An exact copy of the records below is required, and it must contain no pictures.

Dataset records
╭──
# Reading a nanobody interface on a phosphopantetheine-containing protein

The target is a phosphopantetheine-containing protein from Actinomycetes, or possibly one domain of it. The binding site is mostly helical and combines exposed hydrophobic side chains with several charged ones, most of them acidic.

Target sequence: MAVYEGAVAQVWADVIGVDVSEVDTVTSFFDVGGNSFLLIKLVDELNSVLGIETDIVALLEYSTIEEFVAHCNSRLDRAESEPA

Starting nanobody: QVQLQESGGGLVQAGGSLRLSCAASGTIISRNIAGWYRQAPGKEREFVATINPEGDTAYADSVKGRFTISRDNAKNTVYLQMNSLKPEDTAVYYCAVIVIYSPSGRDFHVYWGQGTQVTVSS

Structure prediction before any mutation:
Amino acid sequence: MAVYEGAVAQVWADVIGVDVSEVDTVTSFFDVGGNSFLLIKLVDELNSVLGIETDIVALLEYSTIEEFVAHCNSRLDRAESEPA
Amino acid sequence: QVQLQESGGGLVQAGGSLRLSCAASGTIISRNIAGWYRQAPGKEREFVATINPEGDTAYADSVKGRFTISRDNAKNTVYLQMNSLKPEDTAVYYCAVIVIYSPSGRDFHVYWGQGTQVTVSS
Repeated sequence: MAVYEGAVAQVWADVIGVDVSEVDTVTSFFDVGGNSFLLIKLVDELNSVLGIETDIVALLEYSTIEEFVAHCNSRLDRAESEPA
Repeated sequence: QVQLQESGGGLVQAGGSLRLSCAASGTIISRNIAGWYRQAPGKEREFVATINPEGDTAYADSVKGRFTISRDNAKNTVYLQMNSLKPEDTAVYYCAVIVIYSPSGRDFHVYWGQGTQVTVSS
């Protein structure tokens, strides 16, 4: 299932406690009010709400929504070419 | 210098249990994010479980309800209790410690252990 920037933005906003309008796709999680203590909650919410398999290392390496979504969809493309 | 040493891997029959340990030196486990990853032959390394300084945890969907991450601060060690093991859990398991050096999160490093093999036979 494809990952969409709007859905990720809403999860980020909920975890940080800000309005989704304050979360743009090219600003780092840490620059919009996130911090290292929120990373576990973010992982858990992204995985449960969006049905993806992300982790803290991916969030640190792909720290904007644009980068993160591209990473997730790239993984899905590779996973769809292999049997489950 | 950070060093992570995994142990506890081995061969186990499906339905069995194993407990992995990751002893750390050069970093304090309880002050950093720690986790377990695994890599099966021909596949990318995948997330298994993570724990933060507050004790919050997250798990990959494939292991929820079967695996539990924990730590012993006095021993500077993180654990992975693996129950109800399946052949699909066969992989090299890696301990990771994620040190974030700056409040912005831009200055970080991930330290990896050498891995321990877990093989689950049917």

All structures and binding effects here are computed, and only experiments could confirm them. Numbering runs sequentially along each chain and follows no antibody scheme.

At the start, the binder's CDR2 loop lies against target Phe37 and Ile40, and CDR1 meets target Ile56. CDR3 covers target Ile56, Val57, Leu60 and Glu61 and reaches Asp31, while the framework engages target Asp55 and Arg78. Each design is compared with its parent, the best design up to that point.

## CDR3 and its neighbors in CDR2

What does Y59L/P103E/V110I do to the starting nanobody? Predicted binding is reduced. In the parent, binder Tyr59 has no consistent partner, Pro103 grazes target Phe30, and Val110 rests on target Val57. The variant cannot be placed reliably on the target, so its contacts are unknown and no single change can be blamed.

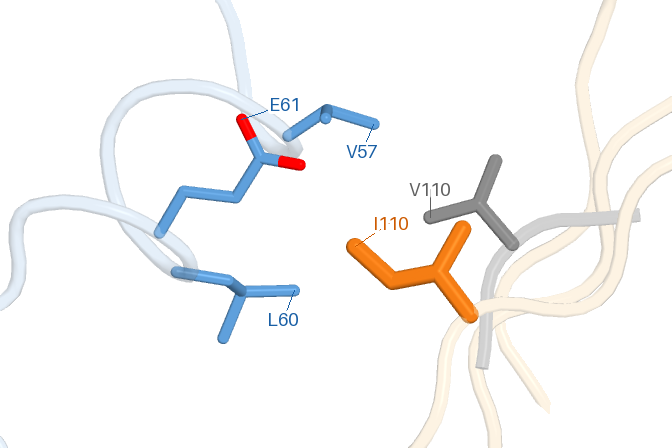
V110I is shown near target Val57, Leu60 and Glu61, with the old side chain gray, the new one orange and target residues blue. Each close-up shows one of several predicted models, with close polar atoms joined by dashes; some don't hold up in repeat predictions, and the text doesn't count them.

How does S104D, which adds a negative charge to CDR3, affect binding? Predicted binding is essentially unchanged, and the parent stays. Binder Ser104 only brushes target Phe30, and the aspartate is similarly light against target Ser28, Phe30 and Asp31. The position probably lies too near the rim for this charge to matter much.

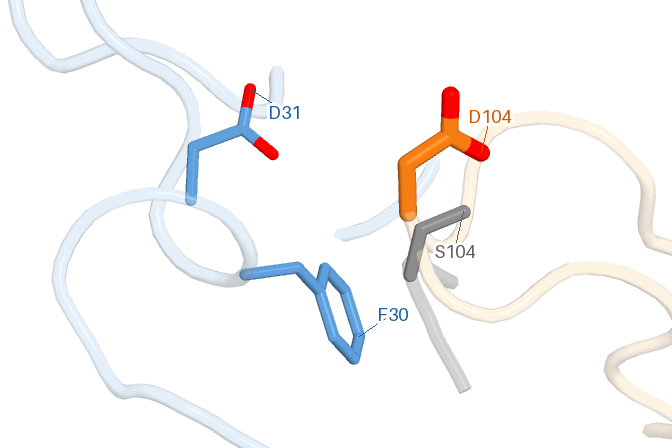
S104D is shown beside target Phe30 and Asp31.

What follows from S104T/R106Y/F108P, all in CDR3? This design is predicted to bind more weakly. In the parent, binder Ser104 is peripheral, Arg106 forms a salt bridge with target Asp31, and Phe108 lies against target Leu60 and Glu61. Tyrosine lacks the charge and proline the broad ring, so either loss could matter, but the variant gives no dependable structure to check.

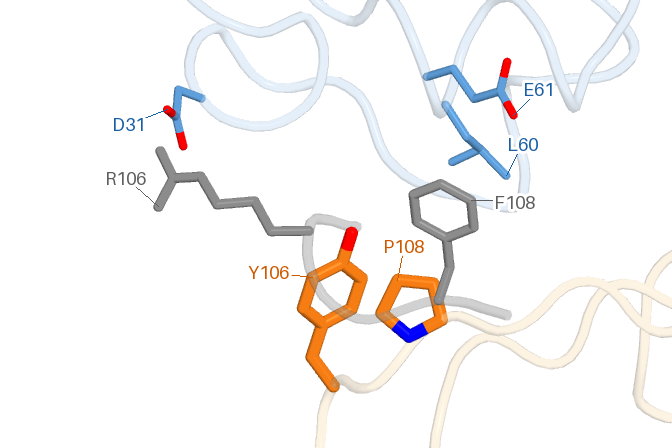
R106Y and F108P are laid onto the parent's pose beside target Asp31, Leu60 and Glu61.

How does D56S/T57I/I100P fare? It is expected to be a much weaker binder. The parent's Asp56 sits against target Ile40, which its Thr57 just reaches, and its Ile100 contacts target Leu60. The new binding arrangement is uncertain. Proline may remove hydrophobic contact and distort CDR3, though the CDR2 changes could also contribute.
╰──
** Exercise solution **
# Reading a nanobody interface on a phosphopantetheine-containing protein

The target is a phosphopantetheine-containing protein from Actinomycetes, or possibly one domain of it. The binding site is mostly helical and combines exposed hydrophobic side chains with several charged ones, most of them acidic.

Target sequence: MAVYEGAVAQVWADVIGVDVSEVDTVTSFFDVGGNSFLLIKLVDELNSVLGIETDIVALLEYSTIEEFVAHCNSRLDRAESEPA

Starting nanobody: QVQLQESGGGLVQAGGSLRLSCAASGTIISRNIAGWYRQAPGKEREFVATINPEGDTAYADSVKGRFTISRDNAKNTVYLQMNSLKPEDTAVYYCAVIVIYSPSGRDFHVYWGQGTQVTVSS

Structure prediction before any mutation:
Amino acid sequence: MAVYEGAVAQVWADVIGVDVSEVDTVTSFFDVGGNSFLLIKLVDELNSVLGIETDIVALLEYSTIEEFVAHCNSRLDRAESEPA
Amino acid sequence: QVQLQESGGGLVQAGGSLRLSCAASGTIISRNIAGWYRQAPGKEREFVATINPEGDTAYADSVKGRFTISRDNAKNTVYLQMNSLKPEDTAVYYCAVIVIYSPSGRDFHVYWGQGTQVTVSS
Repeated sequence: MAVYEGAVAQVWADVIGVDVSEVDTVTSFFDVGGNSFLLIKLVDELNSVLGIETDIVALLEYSTIEEFVAHCNSRLDRAESEPA
Repeated sequence: QVQLQESGGGLVQAGGSLRLSCAASGTIISRNIAGWYRQAPGKEREFVATINPEGDTAYADSVKGRFTISRDNAKNTVYLQMNSLKPEDTAVYYCAVIVIYSPSGRDFHVYWGQGTQVTVSS
């Protein structure tokens, strides 16, 4: 299932406690009010709400929504070419 | 210098249990994010479980309800209790410690252990 920037933005906003309008796709999680203590909650919410398999290392390496979504969809493309 | 040493891997029959340990030196486990990853032959390394300084945890969907991450601060060690093991859990398991050096999160490093093999036979 494809990952969409709007859905990720809403999860980020909920975890940080800000309005989704304050979360743009090219600003780092840490620059919009996130911090290292929120990373576990973010992982858990992204995985449960969006049905993806992300982790803290991916969030640190792909720290904007644009980068993160591209990473997730790239993984899905590779996973769809292999049997489950 | 950070060093992570995994142990506890081995061969186990499906339905069995194993407990992995990751002893750390050069970093304090309880002050950093720690986790377990695994890599099966021909596949990318995948997330298994993570724990933060507050004790919050997250798990990959494939292991929820079967695996539990924990730590012993006095021993500077993180654990992975693996129950109800399946052949699909066969992989090299890696301990990771994620040190974030700056409040912005831009200055970080991930330290990896050498891995321990877990093989689950049917």

All structures and binding effects here are computed, and only experiments could confirm them. Numbering runs sequentially along each chain and follows no antibody scheme.

At the start, the binder's CDR2 loop lies against target Phe37 and Ile40, and CDR1 meets target Ile56. CDR3 covers target Ile56, Val57, Leu60 and Glu61 and reaches Asp31, while the framework engages target Asp55 and Arg78. Each design is compared with its parent, the best design up to that point.

## CDR3 and its neighbors in CDR2

What does Y59L/P103E/V110I do to the starting nanobody? Predicted binding is reduced. In the parent, binder Tyr59 has no consistent partner, Pro103 grazes target Phe30, and Val110 rests on target Val57. The variant cannot be placed reliably on the target, so its contacts are unknown and no single change can be blamed.

V110I is shown near target Val57, Leu60 and Glu61, with the old side chain gray, the new one orange and target residues blue. Each close-up shows one of several predicted models, with close polar atoms joined by dashes; some don't hold up in repeat predictions, and the text doesn't count them.

How does S104D, which adds a negative charge to CDR3, affect binding? Predicted binding is essentially unchanged, and the parent stays. Binder Ser104 only brushes target Phe30, and the aspartate is similarly light against target Ser28, Phe30 and Asp31. The position probably lies too near the rim for this charge to matter much.

S104D is shown beside target Phe30 and Asp31.

What follows from S104T/R106Y/F108P, all in CDR3? This design is predicted to bind more weakly. In the parent, binder Ser104 is peripheral, Arg106 forms a salt bridge with target Asp31, and Phe108 lies against target Leu60 and Glu61. Tyrosine lacks the charge and proline the broad ring, so either loss could matter, but the variant gives no dependable structure to check.

R106Y and F108P are laid onto the parent's pose beside target Asp31, Leu60 and Glu61.

How does D56S/T57I/I100P fare? It is expected to be a much weaker binder. The parent's Asp56 sits against target Ile40, which its Thr57 just reaches, and its Ile100 contacts target Leu60. The new binding arrangement is uncertain. Proline may remove hydrophobic contact and distort CDR3, though the CDR2 changes could also contribute.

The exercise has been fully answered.